Fibrinogen suppresses TDM-induced neutrophil necrosis in vitro. Bone marrow-derived neutrophils were purified and stimulated by TDM, vehicle control (n-hexane), or 60 μM staurosporine for 2 h in the presence or absence of 500 μg/ml fibrinogen and then stained using propidium iodide (PI) and annexin V to determine the percentage of the neutrophil population that is necrotic or apoptotic, respectively, by flow cytometry. (A) TDM induces a significantly higher percentage of PI-positive cells above that of the vehicle (n-hexane) control, and this percentage is significantly reduced in the presence of fibrinogen. (B) Staurosporine-induced neutrophil apoptosis, but not necrosis, also is significantly reduced in the presence of fibrinogen.
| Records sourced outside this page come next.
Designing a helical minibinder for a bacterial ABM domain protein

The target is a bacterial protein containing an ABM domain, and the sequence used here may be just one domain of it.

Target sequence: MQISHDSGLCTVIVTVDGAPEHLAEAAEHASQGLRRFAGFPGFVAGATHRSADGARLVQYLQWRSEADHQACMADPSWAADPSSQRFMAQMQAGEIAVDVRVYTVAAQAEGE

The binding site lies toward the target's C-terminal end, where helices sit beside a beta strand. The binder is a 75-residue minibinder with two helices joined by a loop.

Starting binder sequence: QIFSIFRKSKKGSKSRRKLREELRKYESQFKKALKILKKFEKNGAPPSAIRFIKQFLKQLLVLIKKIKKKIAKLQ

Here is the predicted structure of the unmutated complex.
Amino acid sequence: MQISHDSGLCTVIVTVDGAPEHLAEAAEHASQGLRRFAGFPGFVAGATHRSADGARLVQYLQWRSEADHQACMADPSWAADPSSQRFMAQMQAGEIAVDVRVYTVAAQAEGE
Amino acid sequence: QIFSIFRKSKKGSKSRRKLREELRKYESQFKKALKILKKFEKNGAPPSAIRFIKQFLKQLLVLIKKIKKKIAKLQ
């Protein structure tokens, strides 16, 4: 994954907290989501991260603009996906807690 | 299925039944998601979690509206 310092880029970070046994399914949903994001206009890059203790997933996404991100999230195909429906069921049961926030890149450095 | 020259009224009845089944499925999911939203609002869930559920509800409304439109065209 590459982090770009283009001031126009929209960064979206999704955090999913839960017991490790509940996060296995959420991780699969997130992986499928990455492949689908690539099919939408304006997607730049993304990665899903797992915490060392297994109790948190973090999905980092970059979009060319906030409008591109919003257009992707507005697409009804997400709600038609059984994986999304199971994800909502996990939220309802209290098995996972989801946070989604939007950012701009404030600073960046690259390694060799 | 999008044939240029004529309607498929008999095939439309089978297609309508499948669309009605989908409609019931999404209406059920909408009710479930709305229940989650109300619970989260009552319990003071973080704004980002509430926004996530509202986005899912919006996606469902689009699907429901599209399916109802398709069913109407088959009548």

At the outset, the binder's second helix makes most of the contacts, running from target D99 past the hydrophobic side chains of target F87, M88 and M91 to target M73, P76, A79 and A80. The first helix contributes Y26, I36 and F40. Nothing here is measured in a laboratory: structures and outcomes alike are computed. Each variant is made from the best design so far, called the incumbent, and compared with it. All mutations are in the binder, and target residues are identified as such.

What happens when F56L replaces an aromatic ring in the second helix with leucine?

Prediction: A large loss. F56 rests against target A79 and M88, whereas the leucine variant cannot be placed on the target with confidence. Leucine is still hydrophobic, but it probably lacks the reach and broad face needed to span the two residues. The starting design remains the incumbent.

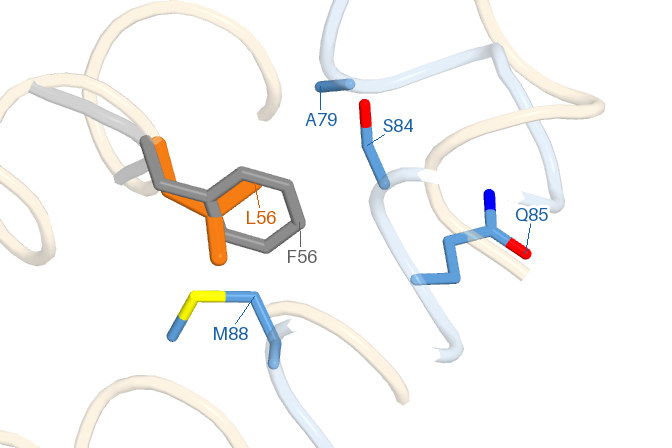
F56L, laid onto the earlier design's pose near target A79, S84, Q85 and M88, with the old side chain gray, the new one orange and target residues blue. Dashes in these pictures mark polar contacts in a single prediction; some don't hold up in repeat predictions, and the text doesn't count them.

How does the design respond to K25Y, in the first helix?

Data from triplicate samples from a representative experiment are shown as means ± standard deviations, and asterisks indicate statistically significant differences (P < 0.05).

FIG. 5.

TDM induces NETs in the absence of fibrinogen. Sections of 7-day-old TDM matrices from Fib KO mice were labeled using rabbit anti-human neutrophil elastase and mouse anti-human histone H1, followed by Alexa Fluor 555 goat anti-rabbit and Alexa Fluor 488 goat anti-mouse antibodies and the DNA stain Draq5, and then examined by confocal immunofluorescence microscopy. (A) Histone H1 is observed along the surface of the streaming DNA. (C) Neutrophil elastase is observed within intact neutrophils (arrows) as well as along the streaming neutrophil DNA. (E) Draq5 staining indicates that this streaming material is composed of DNA. (B and D) Negative control sections were stained only with secondary antibody for H1 and elastase, respectively.